Department of Respiratory Medicine, The Children's Hospital at Westmead, Westmead, Australia; Discipline of Paediatrics and Child Health, University of Sydney, Westmead, Australia.
Respiratory, Critical Care & Anaesthesia section, UCL, Institute of Child Health, London, United Kingdom.
J Cyst Fibros. 2018 Jul;17(4):511-517. doi: 10.1016/j.jcf.2018.01.003. Epub 2018 Mar 2.
Different interfaces (mouthpiece/nose clip vs. facemask) are used during multiple breath washout (MBW) tests in young children.
We investigated the effect of interface choice and breathing modalities on MBW outcomes in healthy adults and preschool children.

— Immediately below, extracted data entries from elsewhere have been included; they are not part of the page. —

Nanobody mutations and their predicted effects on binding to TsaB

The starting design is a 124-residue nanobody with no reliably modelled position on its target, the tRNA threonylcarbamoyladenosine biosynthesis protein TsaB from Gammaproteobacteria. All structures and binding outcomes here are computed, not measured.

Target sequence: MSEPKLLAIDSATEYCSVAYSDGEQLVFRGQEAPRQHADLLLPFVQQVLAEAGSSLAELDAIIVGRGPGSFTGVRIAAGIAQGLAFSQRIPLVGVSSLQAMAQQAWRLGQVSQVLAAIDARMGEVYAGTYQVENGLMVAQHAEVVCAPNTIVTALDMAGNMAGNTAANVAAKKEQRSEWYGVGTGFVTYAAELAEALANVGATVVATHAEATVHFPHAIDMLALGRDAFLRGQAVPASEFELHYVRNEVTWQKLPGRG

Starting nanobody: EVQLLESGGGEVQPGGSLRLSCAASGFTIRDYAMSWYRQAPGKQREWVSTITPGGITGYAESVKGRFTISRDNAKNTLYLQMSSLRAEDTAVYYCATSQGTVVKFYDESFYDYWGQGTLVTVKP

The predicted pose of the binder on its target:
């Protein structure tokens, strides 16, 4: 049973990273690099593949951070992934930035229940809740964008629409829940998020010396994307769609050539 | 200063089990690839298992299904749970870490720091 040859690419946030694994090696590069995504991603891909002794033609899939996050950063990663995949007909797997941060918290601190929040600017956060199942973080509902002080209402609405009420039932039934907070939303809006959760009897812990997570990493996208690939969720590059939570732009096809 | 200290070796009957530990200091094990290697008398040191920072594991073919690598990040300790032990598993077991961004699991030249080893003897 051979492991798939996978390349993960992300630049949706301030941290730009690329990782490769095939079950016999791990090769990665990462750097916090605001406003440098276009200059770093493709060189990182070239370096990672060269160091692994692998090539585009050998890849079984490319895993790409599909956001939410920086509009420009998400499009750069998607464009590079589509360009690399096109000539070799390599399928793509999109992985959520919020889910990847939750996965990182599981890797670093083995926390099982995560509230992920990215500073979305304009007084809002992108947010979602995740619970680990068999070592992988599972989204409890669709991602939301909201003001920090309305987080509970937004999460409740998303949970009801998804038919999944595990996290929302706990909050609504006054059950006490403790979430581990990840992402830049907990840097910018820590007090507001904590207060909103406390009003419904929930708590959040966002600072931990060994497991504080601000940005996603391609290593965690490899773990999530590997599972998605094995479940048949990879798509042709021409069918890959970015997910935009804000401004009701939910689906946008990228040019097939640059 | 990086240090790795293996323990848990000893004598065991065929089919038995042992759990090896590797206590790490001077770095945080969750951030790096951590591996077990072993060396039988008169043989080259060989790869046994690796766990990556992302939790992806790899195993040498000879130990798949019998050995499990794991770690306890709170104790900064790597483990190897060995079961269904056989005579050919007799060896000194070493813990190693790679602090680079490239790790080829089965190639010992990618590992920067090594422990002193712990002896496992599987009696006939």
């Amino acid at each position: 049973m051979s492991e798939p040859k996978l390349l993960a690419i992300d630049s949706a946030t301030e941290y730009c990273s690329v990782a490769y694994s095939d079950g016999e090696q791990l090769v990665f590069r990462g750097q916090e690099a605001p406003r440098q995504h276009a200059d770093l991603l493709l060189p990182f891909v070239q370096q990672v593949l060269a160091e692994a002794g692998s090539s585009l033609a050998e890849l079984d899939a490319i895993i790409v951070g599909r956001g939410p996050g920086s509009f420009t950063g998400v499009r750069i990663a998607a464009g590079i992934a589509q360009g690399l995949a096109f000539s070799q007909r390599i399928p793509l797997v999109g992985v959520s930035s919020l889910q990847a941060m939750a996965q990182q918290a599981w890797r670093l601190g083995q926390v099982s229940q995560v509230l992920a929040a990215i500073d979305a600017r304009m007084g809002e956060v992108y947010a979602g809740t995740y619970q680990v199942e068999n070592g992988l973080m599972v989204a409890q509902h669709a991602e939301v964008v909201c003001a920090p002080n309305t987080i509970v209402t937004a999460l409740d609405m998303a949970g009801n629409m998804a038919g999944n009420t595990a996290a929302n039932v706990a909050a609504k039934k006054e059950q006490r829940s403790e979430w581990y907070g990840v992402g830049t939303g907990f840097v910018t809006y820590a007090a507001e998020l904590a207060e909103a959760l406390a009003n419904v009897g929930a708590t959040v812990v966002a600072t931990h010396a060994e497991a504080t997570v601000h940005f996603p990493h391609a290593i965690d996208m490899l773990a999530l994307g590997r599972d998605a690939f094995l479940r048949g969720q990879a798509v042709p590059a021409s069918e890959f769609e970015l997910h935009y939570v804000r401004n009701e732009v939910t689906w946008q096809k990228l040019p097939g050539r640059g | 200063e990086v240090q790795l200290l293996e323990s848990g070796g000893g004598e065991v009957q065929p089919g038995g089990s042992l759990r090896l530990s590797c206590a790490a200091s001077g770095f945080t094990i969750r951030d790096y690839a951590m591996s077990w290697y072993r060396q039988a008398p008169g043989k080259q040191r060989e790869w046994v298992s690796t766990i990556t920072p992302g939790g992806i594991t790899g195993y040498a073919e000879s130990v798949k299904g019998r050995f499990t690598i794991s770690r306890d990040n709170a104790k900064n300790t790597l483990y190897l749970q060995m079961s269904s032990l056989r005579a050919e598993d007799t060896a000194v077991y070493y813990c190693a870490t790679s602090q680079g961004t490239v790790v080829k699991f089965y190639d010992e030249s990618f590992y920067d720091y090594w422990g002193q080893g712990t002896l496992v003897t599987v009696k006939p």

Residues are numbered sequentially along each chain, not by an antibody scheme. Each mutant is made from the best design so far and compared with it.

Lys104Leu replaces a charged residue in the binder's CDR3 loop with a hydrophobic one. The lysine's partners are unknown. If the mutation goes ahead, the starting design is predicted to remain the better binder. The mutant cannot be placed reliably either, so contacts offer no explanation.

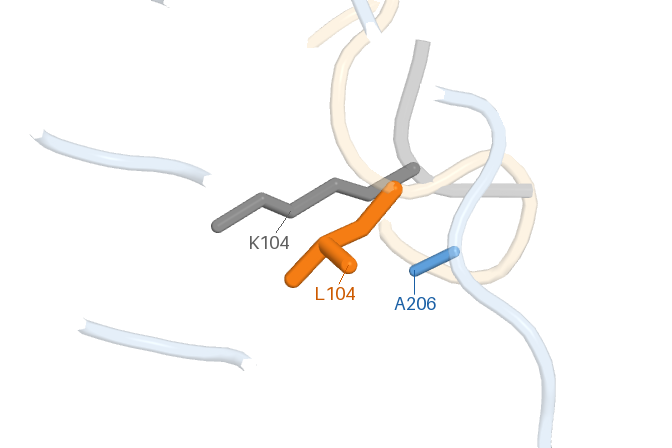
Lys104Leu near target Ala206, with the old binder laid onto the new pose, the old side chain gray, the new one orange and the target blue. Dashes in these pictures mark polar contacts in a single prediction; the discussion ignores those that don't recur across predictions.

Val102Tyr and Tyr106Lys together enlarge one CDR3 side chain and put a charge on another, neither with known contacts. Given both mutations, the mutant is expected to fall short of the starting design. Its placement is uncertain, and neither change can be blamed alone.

In adults (n = 26) facemask breathing significantly increased LCI, compared to mouthpiece use (mean difference (95% CI) 0.4 (0.2; 0.6)), with results generalizable across sites and different equipment. Exclusively nasal breathing within the facemask increased LCI, as compared to oral breathing. In preschoolers (2-6 years, n = 46), no significant inter-test difference was observed across interfaces for LCI or FRC. Feasibility and breathing stability were significantly greater with facemask (incorporating dead space volume minimization), vs. mouthpiece. This was more pronounced in subjects <4 years of age.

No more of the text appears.